* RECORDS FOR THE EXERCISE:
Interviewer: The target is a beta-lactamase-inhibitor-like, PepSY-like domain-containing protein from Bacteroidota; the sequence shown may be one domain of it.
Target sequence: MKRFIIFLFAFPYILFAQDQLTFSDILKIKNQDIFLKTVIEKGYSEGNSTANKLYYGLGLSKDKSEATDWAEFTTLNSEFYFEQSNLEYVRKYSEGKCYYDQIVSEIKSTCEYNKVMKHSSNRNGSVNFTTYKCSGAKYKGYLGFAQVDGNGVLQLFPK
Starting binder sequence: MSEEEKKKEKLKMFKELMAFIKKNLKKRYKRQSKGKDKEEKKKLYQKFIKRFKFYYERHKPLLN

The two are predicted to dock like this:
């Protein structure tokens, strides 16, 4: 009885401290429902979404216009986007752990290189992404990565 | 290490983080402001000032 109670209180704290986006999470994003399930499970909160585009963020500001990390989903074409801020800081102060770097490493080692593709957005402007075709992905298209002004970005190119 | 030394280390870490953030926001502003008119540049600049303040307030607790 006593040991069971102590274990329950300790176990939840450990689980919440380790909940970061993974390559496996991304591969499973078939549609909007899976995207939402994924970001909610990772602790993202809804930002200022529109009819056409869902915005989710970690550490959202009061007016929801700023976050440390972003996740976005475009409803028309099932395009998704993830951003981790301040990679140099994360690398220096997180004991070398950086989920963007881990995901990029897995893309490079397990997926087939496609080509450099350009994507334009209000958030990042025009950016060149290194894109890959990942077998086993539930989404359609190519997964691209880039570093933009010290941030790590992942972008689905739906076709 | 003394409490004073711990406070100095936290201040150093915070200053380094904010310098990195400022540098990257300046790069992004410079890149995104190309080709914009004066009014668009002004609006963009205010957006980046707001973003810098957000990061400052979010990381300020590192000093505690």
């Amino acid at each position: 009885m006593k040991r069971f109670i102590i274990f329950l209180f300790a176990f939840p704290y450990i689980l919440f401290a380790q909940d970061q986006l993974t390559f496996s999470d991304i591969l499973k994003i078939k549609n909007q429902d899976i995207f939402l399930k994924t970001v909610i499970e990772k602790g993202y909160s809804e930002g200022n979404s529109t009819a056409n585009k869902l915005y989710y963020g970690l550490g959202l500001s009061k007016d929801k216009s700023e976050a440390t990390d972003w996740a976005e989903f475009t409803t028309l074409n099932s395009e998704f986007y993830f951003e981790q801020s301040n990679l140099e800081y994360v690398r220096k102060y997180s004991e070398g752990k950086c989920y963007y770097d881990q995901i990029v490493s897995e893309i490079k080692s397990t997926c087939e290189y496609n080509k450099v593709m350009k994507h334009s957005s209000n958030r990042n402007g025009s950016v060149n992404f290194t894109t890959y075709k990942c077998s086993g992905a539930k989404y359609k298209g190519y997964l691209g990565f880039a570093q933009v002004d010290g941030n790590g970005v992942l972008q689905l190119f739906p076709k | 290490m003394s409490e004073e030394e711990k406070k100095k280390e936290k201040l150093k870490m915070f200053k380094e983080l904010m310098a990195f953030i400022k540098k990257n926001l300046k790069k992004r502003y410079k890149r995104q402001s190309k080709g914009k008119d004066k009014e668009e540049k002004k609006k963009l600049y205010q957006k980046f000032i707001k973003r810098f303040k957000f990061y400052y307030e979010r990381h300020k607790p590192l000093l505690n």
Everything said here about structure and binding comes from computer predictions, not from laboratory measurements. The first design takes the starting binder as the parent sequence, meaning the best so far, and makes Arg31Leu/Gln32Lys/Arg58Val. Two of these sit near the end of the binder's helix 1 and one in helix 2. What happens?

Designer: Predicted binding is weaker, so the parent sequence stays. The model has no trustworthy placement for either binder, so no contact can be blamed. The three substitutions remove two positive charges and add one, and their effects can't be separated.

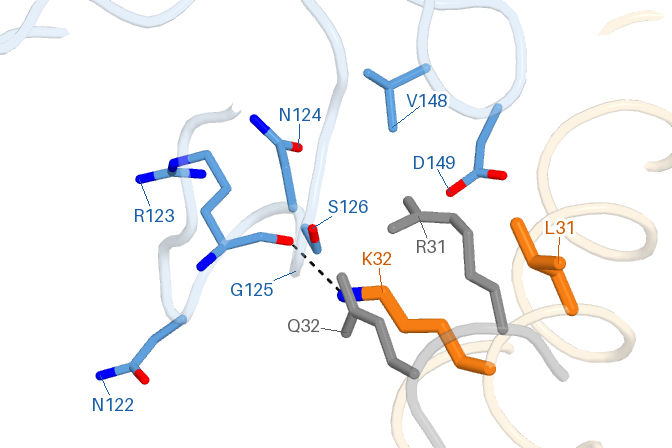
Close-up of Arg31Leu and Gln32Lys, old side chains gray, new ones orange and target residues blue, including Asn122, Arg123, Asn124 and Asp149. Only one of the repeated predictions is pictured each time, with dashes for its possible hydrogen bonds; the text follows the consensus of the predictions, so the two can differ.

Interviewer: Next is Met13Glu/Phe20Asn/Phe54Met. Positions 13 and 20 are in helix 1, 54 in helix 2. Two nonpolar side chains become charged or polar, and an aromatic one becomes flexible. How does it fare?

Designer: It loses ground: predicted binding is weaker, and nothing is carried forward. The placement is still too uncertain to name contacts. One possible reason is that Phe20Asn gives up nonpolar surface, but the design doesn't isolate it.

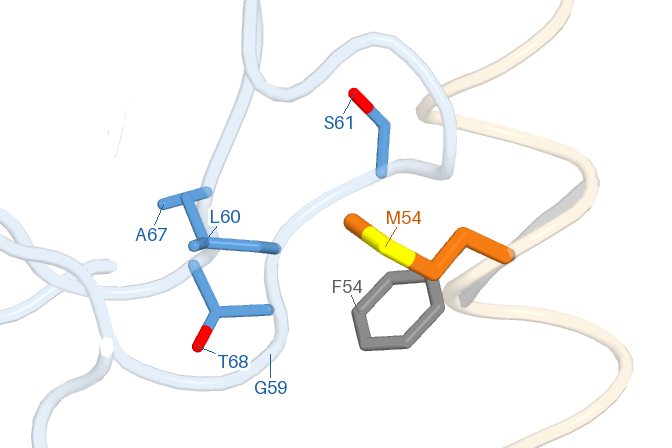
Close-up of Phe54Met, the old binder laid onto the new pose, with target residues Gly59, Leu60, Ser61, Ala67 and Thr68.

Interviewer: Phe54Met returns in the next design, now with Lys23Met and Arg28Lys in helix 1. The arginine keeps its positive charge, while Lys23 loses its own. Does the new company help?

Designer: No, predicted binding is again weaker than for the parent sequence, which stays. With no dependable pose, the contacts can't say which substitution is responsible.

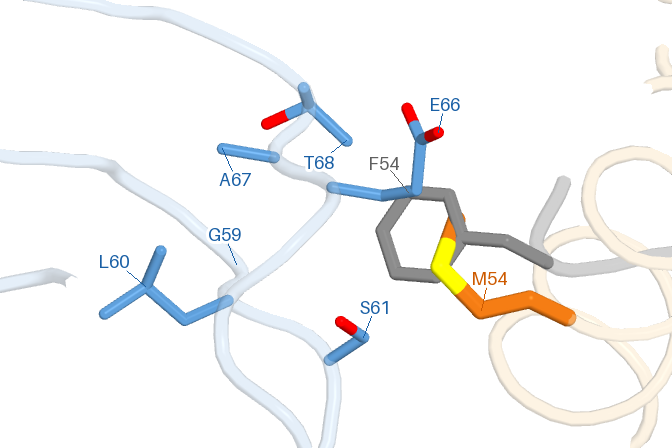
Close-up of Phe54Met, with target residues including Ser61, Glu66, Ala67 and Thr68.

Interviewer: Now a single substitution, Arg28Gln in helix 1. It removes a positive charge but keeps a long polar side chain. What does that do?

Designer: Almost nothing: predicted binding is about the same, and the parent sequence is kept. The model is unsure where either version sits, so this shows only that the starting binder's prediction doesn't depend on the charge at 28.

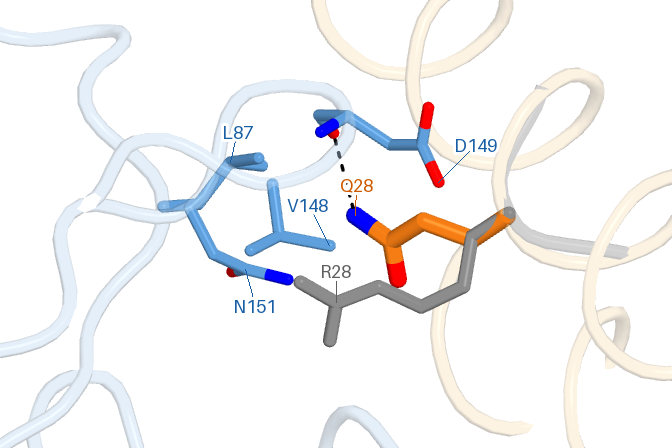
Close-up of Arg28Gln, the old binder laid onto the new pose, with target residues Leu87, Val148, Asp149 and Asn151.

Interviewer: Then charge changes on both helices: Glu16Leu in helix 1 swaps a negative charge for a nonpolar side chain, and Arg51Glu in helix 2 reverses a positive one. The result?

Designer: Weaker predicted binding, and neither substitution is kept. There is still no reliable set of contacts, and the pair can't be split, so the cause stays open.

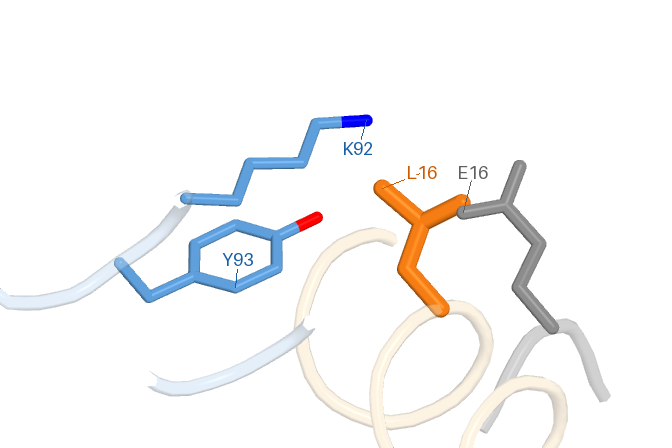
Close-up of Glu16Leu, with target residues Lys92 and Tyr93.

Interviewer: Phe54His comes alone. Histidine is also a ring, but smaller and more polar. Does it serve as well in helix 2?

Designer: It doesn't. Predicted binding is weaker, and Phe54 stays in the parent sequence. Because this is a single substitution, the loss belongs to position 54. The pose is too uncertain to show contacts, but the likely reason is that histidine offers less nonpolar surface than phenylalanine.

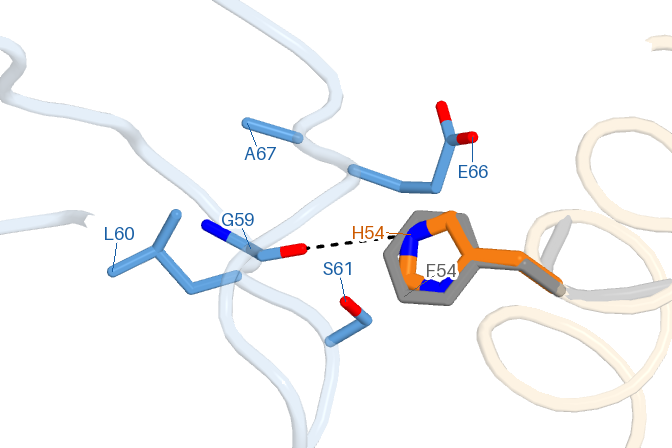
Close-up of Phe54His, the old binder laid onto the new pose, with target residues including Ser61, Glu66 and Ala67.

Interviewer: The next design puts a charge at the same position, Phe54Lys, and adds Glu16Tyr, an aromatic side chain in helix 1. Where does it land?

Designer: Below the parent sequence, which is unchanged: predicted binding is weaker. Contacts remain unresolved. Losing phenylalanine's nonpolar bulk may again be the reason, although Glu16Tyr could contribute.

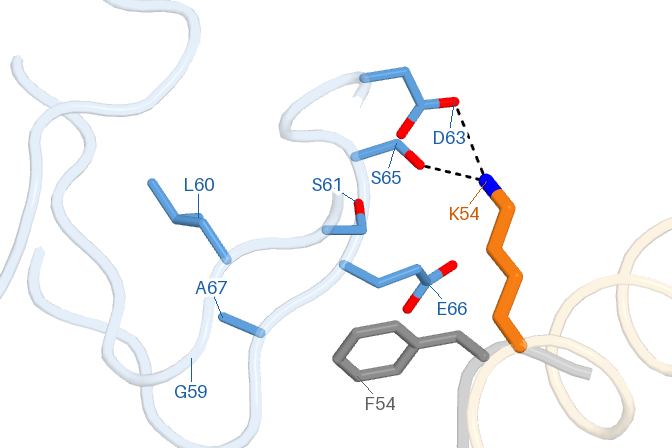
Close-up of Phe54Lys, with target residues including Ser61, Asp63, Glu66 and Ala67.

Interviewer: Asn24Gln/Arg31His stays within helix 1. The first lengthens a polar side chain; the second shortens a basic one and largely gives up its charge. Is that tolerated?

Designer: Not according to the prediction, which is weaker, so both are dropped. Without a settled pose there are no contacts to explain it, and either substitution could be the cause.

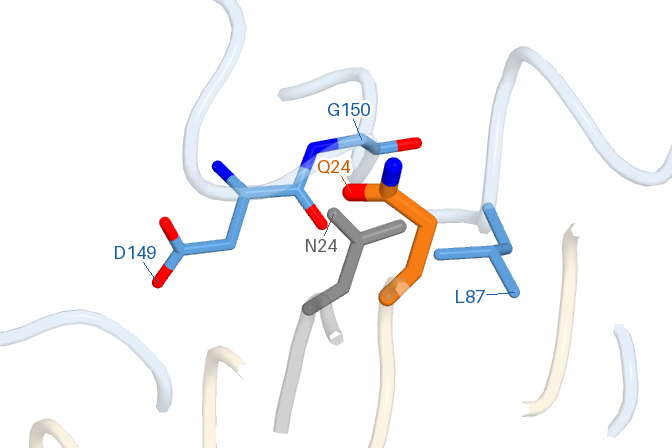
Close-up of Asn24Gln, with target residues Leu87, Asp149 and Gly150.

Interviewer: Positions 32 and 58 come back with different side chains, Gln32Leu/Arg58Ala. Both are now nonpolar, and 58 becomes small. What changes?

* ASSIGNMENT: Except for the pictures, print the data above exactly.

* TASK RESULT:
Interviewer: The target is a beta-lactamase-inhibitor-like, PepSY-like domain-containing protein from Bacteroidota; the sequence shown may be one domain of it.
Target sequence: MKRFIIFLFAFPYILFAQDQLTFSDILKIKNQDIFLKTVIEKGYSEGNSTANKLYYGLGLSKDKSEATDWAEFTTLNSEFYFEQSNLEYVRKYSEGKCYYDQIVSEIKSTCEYNKVMKHSSNRNGSVNFTTYKCSGAKYKGYLGFAQVDGNGVLQLFPK
Starting binder sequence: MSEEEKKKEKLKMFKELMAFIKKNLKKRYKRQSKGKDKEEKKKLYQKFIKRFKFYYERHKPLLN

The two are predicted to dock like this:
């Protein structure tokens, strides 16, 4: 009885401290429902979404216009986007752990290189992404990565 | 290490983080402001000032 109670209180704290986006999470994003399930499970909160585009963020500001990390989903074409801020800081102060770097490493080692593709957005402007075709992905298209002004970005190119 | 030394280390870490953030926001502003008119540049600049303040307030607790 006593040991069971102590274990329950300790176990939840450990689980919440380790909940970061993974390559496996991304591969499973078939549609909007899976995207939402994924970001909610990772602790993202809804930002200022529109009819056409869902915005989710970690550490959202009061007016929801700023976050440390972003996740976005475009409803028309099932395009998704993830951003981790301040990679140099994360690398220096997180004991070398950086989920963007881990995901990029897995893309490079397990997926087939496609080509450099350009994507334009209000958030990042025009950016060149290194894109890959990942077998086993539930989404359609190519997964691209880039570093933009010290941030790590992942972008689905739906076709 | 003394409490004073711990406070100095936290201040150093915070200053380094904010310098990195400022540098990257300046790069992004410079890149995104190309080709914009004066009014668009002004609006963009205010957006980046707001973003810098957000990061400052979010990381300020590192000093505690």
């Amino acid at each position: 009885m006593k040991r069971f109670i102590i274990f329950l209180f300790a176990f939840p704290y450990i689980l919440f401290a380790q909940d970061q986006l993974t390559f496996s999470d991304i591969l499973k994003i078939k549609n909007q429902d899976i995207f939402l399930k994924t970001v909610i499970e990772k602790g993202y909160s809804e930002g200022n979404s529109t009819a056409n585009k869902l915005y989710y963020g970690l550490g959202l500001s009061k007016d929801k216009s700023e976050a440390t990390d972003w996740a976005e989903f475009t409803t028309l074409n099932s395009e998704f986007y993830f951003e981790q801020s301040n990679l140099e800081y994360v690398r220096k102060y997180s004991e070398g752990k950086c989920y963007y770097d881990q995901i990029v490493s897995e893309i490079k080692s397990t997926c087939e290189y496609n080509k450099v593709m350009k994507h334009s957005s209000n958030r990042n402007g025009s950016v060149n992404f290194t894109t890959y075709k990942c077998s086993g992905a539930k989404y359609k298209g190519y997964l691209g990565f880039a570093q933009v002004d010290g941030n790590g970005v992942l972008q689905l190119f739906p076709k | 290490m003394s409490e004073e030394e711990k406070k100095k280390e936290k201040l150093k870490m915070f200053k380094e983080l904010m310098a990195f953030i400022k540098k990257n926001l300046k790069k992004r502003y410079k890149r995104q402001s190309k080709g914009k008119d004066k009014e668009e540049k002004k609006k963009l600049y205010q957006k980046f000032i707001k973003r810098f303040k957000f990061y400052y307030e979010r990381h300020k607790p590192l000093l505690n």
Everything said here about structure and binding comes from computer predictions, not from laboratory measurements. The first design takes the starting binder as the parent sequence, meaning the best so far, and makes Arg31Leu/Gln32Lys/Arg58Val. Two of these sit near the end of the binder's helix 1 and one in helix 2. What happens?

Designer: Predicted binding is weaker, so the parent sequence stays. The model has no trustworthy placement for either binder, so no contact can be blamed. The three substitutions remove two positive charges and add one, and their effects can't be separated.

Close-up of Arg31Leu and Gln32Lys, old side chains gray, new ones orange and target residues blue, including Asn122, Arg123, Asn124 and Asp149. Only one of the repeated predictions is pictured each time, with dashes for its possible hydrogen bonds; the text follows the consensus of the predictions, so the two can differ.

Interviewer: Next is Met13Glu/Phe20Asn/Phe54Met. Positions 13 and 20 are in helix 1, 54 in helix 2. Two nonpolar side chains become charged or polar, and an aromatic one becomes flexible. How does it fare?

Designer: It loses ground: predicted binding is weaker, and nothing is carried forward. The placement is still too uncertain to name contacts. One possible reason is that Phe20Asn gives up nonpolar surface, but the design doesn't isolate it.

Close-up of Phe54Met, the old binder laid onto the new pose, with target residues Gly59, Leu60, Ser61, Ala67 and Thr68.

Interviewer: Phe54Met returns in the next design, now with Lys23Met and Arg28Lys in helix 1. The arginine keeps its positive charge, while Lys23 loses its own. Does the new company help?

Designer: No, predicted binding is again weaker than for the parent sequence, which stays. With no dependable pose, the contacts can't say which substitution is responsible.

Close-up of Phe54Met, with target residues including Ser61, Glu66, Ala67 and Thr68.

Interviewer: Now a single substitution, Arg28Gln in helix 1. It removes a positive charge but keeps a long polar side chain. What does that do?

Designer: Almost nothing: predicted binding is about the same, and the parent sequence is kept. The model is unsure where either version sits, so this shows only that the starting binder's prediction doesn't depend on the charge at 28.

Close-up of Arg28Gln, the old binder laid onto the new pose, with target residues Leu87, Val148, Asp149 and Asn151.

Interviewer: Then charge changes on both helices: Glu16Leu in helix 1 swaps a negative charge for a nonpolar side chain, and Arg51Glu in helix 2 reverses a positive one. The result?

Designer: Weaker predicted binding, and neither substitution is kept. There is still no reliable set of contacts, and the pair can't be split, so the cause stays open.

Close-up of Glu16Leu, with target residues Lys92 and Tyr93.

Interviewer: Phe54His comes alone. Histidine is also a ring, but smaller and more polar. Does it serve as well in helix 2?

Designer: It doesn't. Predicted binding is weaker, and Phe54 stays in the parent sequence. Because this is a single substitution, the loss belongs to position 54. The pose is too uncertain to show contacts, but the likely reason is that histidine offers less nonpolar surface than phenylalanine.

Close-up of Phe54His, the old binder laid onto the new pose, with target residues including Ser61, Glu66 and Ala67.

Interviewer: The next design puts a charge at the same position, Phe54Lys, and adds Glu16Tyr, an aromatic side chain in helix 1. Where does it land?

Designer: Below the parent sequence, which is unchanged: predicted binding is weaker. Contacts remain unresolved. Losing phenylalanine's nonpolar bulk may again be the reason, although Glu16Tyr could contribute.

Close-up of Phe54Lys, with target residues including Ser61, Asp63, Glu66 and Ala67.

Interviewer: Asn24Gln/Arg31His stays within helix 1. The first lengthens a polar side chain; the second shortens a basic one and largely gives up its charge. Is that tolerated?

Designer: Not according to the prediction, which is weaker, so both are dropped. Without a settled pose there are no contacts to explain it, and either substitution could be the cause.

Close-up of Asn24Gln, with target residues Leu87, Asp149 and Gly150.

Interviewer: Positions 32 and 58 come back with different side chains, Gln32Leu/Arg58Ala. Both are now nonpolar, and 58 becomes small. What changes?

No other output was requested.